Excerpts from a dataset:
+ + +

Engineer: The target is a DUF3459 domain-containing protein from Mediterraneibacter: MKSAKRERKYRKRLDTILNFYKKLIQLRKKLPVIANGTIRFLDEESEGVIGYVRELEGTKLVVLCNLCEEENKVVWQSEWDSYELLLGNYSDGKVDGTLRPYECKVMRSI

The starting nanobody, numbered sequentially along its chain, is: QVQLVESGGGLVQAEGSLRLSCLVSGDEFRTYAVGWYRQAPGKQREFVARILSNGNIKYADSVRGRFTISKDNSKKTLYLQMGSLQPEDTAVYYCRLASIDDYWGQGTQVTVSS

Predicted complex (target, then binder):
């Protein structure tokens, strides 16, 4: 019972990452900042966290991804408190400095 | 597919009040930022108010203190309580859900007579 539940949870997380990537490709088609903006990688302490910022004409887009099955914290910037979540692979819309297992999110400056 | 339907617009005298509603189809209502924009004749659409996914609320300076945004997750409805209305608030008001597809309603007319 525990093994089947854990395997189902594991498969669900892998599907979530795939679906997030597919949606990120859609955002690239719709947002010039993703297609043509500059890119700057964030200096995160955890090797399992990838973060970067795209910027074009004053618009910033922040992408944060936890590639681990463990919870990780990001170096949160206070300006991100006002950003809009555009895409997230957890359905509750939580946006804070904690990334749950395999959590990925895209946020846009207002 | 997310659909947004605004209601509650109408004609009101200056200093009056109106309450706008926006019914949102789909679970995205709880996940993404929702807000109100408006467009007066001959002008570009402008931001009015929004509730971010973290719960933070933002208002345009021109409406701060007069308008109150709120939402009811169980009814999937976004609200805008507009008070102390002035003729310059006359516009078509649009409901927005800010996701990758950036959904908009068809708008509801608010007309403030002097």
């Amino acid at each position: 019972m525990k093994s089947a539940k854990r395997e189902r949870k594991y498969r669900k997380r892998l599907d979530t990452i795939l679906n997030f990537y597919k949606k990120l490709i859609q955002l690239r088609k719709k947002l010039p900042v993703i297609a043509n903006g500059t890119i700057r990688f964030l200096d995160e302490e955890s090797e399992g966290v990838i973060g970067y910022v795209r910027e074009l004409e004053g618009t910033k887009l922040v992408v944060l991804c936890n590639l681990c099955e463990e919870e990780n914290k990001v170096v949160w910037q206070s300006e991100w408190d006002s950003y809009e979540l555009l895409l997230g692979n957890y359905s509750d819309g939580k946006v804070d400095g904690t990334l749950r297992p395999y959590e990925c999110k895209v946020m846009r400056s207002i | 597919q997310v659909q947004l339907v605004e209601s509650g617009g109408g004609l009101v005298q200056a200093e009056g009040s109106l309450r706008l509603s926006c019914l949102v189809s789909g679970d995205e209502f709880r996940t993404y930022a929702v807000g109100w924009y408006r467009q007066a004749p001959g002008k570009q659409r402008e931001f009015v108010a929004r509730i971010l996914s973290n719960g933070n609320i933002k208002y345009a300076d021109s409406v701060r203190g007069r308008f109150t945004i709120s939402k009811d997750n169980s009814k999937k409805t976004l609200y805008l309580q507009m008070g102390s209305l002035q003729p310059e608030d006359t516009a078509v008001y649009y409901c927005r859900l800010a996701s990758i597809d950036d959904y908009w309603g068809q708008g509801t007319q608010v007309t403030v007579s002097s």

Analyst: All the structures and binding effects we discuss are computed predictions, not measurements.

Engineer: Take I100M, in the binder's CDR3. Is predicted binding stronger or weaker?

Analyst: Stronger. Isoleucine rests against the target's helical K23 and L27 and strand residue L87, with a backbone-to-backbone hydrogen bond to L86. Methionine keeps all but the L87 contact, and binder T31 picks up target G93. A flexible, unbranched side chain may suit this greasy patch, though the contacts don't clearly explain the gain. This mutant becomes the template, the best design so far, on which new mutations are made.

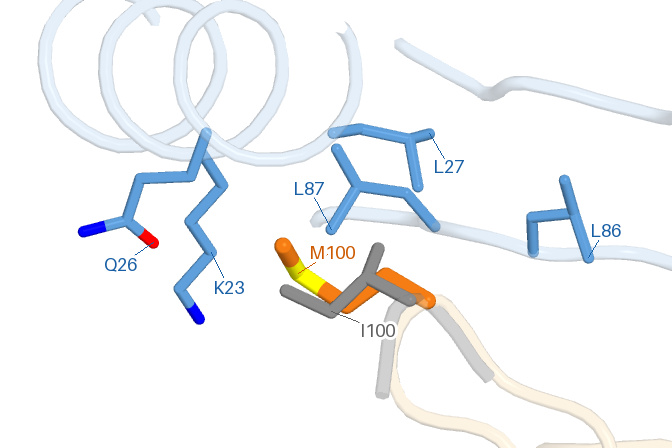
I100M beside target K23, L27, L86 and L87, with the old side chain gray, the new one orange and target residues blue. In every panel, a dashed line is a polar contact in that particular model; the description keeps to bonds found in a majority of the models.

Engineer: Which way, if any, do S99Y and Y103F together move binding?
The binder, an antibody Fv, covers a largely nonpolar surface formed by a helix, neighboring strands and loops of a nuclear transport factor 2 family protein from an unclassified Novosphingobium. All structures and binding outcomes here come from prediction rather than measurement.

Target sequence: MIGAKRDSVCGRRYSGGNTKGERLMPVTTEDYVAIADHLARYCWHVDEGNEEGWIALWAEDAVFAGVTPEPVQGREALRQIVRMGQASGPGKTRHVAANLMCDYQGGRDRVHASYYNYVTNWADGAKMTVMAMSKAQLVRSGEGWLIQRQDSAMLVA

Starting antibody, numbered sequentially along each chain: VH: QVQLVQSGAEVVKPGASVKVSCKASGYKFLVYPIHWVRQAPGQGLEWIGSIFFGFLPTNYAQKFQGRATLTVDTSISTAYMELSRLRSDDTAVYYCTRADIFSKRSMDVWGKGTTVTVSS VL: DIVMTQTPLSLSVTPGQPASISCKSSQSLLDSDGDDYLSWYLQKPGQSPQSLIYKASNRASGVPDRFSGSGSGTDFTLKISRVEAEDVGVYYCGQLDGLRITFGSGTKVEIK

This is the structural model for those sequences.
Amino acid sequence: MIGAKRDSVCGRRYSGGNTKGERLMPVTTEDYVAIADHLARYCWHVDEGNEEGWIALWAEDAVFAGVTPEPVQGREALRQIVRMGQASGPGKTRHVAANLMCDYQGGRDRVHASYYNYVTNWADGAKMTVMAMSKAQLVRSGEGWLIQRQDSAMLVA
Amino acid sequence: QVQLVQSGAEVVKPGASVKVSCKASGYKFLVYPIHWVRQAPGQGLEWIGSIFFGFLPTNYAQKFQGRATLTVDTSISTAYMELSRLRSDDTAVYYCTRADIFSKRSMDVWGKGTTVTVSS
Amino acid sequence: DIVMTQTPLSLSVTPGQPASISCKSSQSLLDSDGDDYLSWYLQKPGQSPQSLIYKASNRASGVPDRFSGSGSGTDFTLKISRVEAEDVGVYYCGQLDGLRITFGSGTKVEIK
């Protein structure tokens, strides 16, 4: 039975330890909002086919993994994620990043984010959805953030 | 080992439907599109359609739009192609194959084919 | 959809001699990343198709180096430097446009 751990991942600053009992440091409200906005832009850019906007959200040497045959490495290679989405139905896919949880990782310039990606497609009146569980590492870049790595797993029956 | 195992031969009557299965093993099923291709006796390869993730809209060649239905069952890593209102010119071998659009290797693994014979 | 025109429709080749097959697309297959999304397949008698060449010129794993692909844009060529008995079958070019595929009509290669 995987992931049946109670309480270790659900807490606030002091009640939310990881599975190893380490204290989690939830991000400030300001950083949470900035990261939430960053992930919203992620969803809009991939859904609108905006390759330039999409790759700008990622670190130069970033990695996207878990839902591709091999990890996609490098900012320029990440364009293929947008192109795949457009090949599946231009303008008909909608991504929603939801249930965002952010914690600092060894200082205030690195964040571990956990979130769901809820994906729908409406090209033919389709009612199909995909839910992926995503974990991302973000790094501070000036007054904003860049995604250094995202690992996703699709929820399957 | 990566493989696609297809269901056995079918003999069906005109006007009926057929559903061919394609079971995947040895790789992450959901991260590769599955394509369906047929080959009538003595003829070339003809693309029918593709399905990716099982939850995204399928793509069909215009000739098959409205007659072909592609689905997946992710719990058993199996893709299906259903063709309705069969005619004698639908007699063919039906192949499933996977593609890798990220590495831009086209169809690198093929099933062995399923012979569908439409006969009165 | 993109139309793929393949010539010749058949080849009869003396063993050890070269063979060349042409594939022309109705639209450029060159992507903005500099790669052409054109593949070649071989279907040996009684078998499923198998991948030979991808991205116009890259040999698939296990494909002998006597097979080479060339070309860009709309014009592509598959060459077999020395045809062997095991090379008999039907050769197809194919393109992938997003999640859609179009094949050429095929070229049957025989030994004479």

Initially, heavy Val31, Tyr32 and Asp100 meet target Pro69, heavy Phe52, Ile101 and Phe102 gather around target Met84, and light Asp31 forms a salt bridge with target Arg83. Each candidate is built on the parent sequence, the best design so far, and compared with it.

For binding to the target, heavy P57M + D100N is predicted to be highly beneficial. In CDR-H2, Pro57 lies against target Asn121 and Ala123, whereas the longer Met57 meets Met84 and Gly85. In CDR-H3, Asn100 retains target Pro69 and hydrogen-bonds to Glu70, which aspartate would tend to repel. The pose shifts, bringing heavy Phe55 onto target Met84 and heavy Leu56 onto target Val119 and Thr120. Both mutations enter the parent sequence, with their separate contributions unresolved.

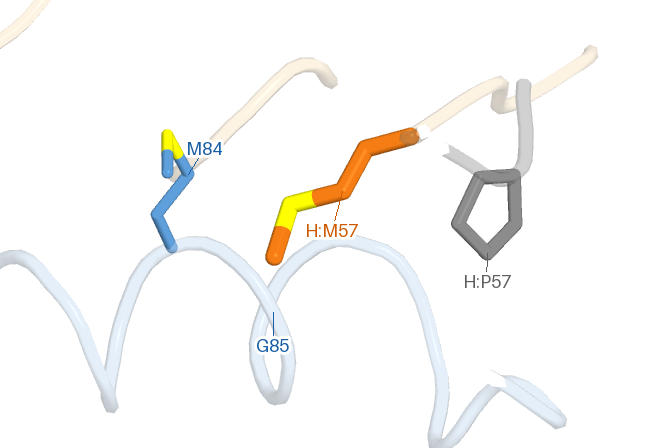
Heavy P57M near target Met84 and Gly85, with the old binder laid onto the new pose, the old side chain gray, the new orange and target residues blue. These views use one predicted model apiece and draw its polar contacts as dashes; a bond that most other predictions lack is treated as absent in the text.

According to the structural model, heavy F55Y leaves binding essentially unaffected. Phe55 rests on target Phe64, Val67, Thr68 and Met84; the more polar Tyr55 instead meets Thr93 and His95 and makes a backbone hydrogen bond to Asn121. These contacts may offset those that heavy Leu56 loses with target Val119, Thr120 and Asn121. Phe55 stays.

+ + +

Required action → The required answer is the run of lines above, starting at the line with "Analyst: All the" and ending at the line with "Analyst: Stronger. Isoleucine", reproduced exactly with both ends.

Output for this task →
Analyst: All the structures and binding effects we discuss are computed predictions, not measurements.

Engineer: Take I100M, in the binder's CDR3. Is predicted binding stronger or weaker?

Analyst: Stronger. Isoleucine rests against the target's helical K23 and L27 and strand residue L87, with a backbone-to-backbone hydrogen bond to L86. Methionine keeps all but the L87 contact, and binder T31 picks up target G93. A flexible, unbranched side chain may suit this greasy patch, though the contacts don't clearly explain the gain. This mutant becomes the template, the best design so far, on which new mutations are made.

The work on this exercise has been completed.